Hester Scheurwater, Shooting Back, published by Gerber & Keller Zurich, 2011, edition of 250.

The Dutch artist Hester Scheurwater published her first book, Shooting Back, a decade ago. Lately she has issued a flood of publications, but if the rhythm of her work’s appearance has changed, her project remains consistent. As she described it then, her work concerned “this border between private and public. In trying to reach this frontier,” she continued, “I make use of my own body and present fantasy self-images.” In fact, she was an early adopter of social media as a conduit or site for art practice. Shooting Back (Gerber & Keller, Zurich, 2011) was a compilation of “selfies,” iPhone and other digital images (both black and white and colour) using graininess, glare, inconsistent resolution, exaggerated perspectives and other distorting effects to craft images of impressive intensity—an intensity that only increased as they crowded up against each other at the notably larger than cell phone-sized scale of the book. This phase of Scheurwater’s work also resulted in a book of highly unusual construction, All I Ever Wanted (Éditions Bessard, Paris, 2015, edition of 500). In both books, the fiery, dynamic and fragmented images felt absolutely imbued with subjectivity, but it was impossible not to ask oneself: Whose? As the publisher Walter Keller wrote in a “Letter to the Viewer” that functioned as an afterword to Shooting Back, one could hardly imagine “that the real Hester Scheurwater and the ‘persona’ … in these photographs are one—they might actually be completely detached from one another.” Completely, really? No, but detached enough for the artist to glimpse herself as an object. Was the subjective aura of the images, then, a pure product of the machine itself, of the technology and conventions of seeing that govern the space in which images are encountered? If the answer was ambiguous, that’s because Scheurwater’s concern was to explore that space, and to mess with it, rather than to define it.

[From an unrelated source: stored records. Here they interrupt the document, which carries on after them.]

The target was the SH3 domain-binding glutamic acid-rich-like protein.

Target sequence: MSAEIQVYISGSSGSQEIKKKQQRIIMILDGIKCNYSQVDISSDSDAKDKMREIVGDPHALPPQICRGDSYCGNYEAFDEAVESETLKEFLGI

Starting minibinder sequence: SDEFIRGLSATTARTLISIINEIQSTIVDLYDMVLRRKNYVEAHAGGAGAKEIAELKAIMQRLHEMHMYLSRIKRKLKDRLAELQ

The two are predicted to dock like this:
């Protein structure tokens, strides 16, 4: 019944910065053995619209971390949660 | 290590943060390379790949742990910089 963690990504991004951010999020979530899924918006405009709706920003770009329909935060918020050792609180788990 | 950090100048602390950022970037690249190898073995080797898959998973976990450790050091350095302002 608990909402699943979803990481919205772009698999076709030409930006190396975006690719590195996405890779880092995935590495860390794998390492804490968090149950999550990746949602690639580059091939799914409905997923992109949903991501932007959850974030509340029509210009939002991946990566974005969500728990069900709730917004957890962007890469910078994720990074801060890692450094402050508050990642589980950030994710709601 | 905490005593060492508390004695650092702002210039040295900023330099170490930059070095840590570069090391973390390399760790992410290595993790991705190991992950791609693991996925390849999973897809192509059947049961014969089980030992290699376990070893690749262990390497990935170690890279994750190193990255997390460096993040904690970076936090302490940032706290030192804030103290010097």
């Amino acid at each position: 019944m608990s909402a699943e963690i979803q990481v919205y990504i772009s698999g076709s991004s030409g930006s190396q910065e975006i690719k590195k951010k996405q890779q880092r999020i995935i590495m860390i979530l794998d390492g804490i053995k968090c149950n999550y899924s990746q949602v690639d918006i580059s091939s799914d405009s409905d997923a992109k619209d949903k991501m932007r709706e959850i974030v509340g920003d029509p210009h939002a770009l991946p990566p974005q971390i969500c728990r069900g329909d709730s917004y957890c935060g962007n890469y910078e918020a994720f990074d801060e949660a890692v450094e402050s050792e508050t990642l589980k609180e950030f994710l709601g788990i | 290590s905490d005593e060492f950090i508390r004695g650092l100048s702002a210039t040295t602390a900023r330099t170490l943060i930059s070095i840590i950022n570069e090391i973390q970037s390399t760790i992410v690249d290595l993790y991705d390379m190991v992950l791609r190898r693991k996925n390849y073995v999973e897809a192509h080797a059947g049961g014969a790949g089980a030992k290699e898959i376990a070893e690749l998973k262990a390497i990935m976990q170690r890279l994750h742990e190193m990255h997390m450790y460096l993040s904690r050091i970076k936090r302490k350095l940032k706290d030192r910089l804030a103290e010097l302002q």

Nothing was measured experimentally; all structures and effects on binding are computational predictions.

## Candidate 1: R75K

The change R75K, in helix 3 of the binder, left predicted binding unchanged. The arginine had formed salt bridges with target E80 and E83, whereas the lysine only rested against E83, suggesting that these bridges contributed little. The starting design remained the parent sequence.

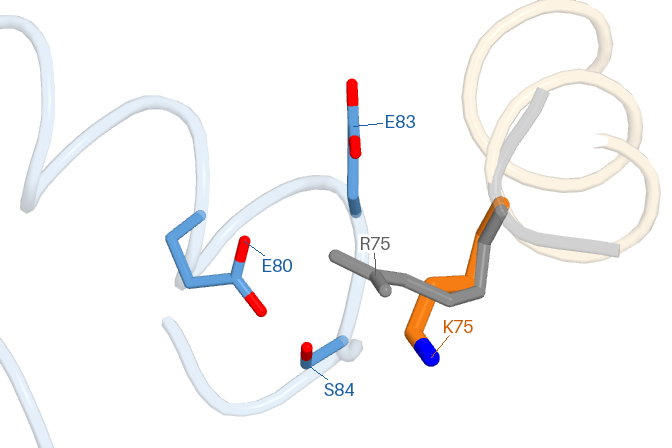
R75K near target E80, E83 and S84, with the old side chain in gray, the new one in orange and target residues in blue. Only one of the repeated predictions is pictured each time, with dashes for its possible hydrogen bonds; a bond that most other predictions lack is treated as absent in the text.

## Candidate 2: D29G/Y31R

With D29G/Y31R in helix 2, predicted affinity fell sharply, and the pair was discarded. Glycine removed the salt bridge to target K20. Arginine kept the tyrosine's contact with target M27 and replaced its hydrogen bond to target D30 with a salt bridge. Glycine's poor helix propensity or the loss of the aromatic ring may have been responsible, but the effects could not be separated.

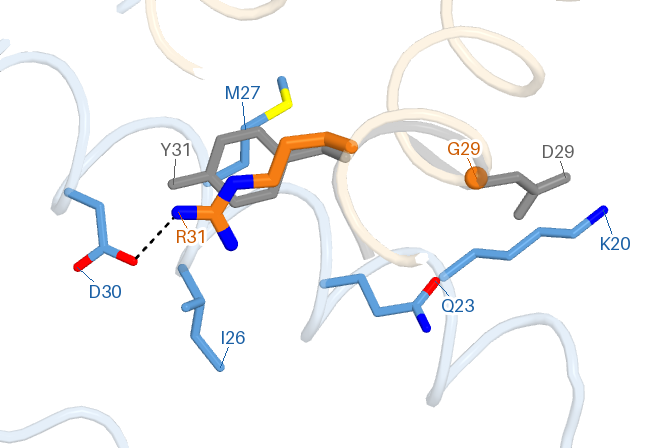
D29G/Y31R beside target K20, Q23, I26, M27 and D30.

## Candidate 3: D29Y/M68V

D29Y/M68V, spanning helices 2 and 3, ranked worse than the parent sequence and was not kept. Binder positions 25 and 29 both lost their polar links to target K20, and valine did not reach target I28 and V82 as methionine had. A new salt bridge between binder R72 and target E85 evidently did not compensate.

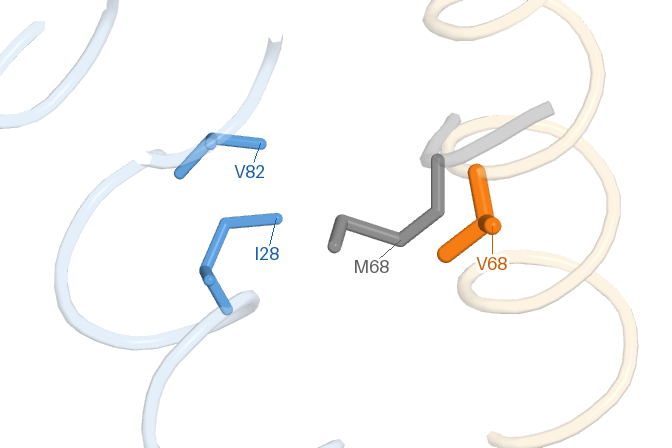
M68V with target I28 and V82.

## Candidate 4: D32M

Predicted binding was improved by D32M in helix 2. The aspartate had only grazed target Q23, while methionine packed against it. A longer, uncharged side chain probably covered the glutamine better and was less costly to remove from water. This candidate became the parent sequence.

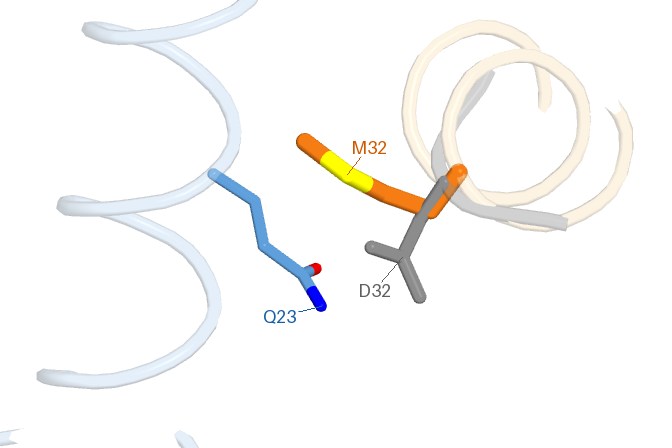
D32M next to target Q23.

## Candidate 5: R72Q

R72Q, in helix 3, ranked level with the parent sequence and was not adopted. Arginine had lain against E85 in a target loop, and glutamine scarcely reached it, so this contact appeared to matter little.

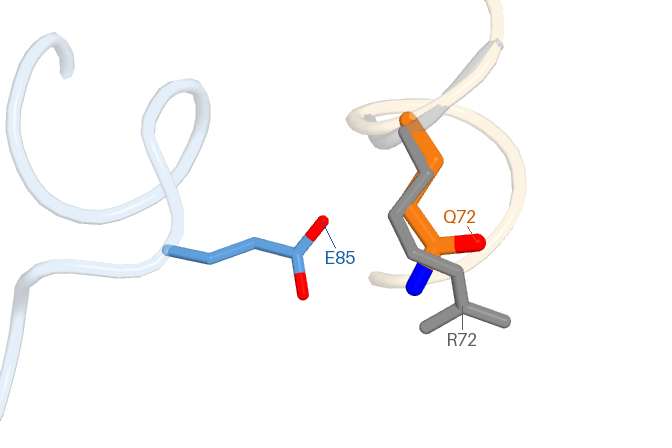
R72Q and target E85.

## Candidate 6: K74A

In 2020, Scheurwater self-published a group of four small booklets, each in an edition of 100. These were her first published images using models other than herself. Red-haired Noemi poses in a nondescript room with bare walls, drawn blinds and a few random furnishings—a couple of ladders, a folding table sometimes covered with a white cloth. Her stance is confrontational, at times domineering. She owns her nakedness. The protagonist of Annabel is seen in a fluorescent-lit painter’s studio crowded with canvases and a well-stocked bookcase; dressed in black socks, she seems more self-contained than Noemi, yet her poses are more awkward, off-balance; her presence is subtle, elusive and more controlled than it might at first have seemed. A third booklet is titled A.; apparently this model did not want her name used, and neither do we glimpse her face. Her environment: a comfortable living room filled with potted plants and notably lots of natural light from big windows barely guarded by sheer, almost transparent curtains—a different, more porous relation between inside and outside than in the other two sets of images. Name and face aside, A. is perhaps the most self-revealing of the three young women—but she reveals herself as a body more than as a person. She is comfortable enough with her appearance neither to dramatize it nor to necessarily identify with it. The fourth booklet in the series, Sincerely Not Yours, incorporates a few images from each of the other three as well as shots of other women, including—as we recognize from earlier work—the artist herself, though now seen in a surprisingly different way from in the past: as an embodiment of the grotesque. The title, also that of a 2020 exhibition at Frank Taal Galerie in Rotterdam, suggests Scheurwater’s scathingly ambiguous sense of the charged space between public and private.

Hester Scheurwater, Ego Trip, self-published softcover book, 2021, edition of 250.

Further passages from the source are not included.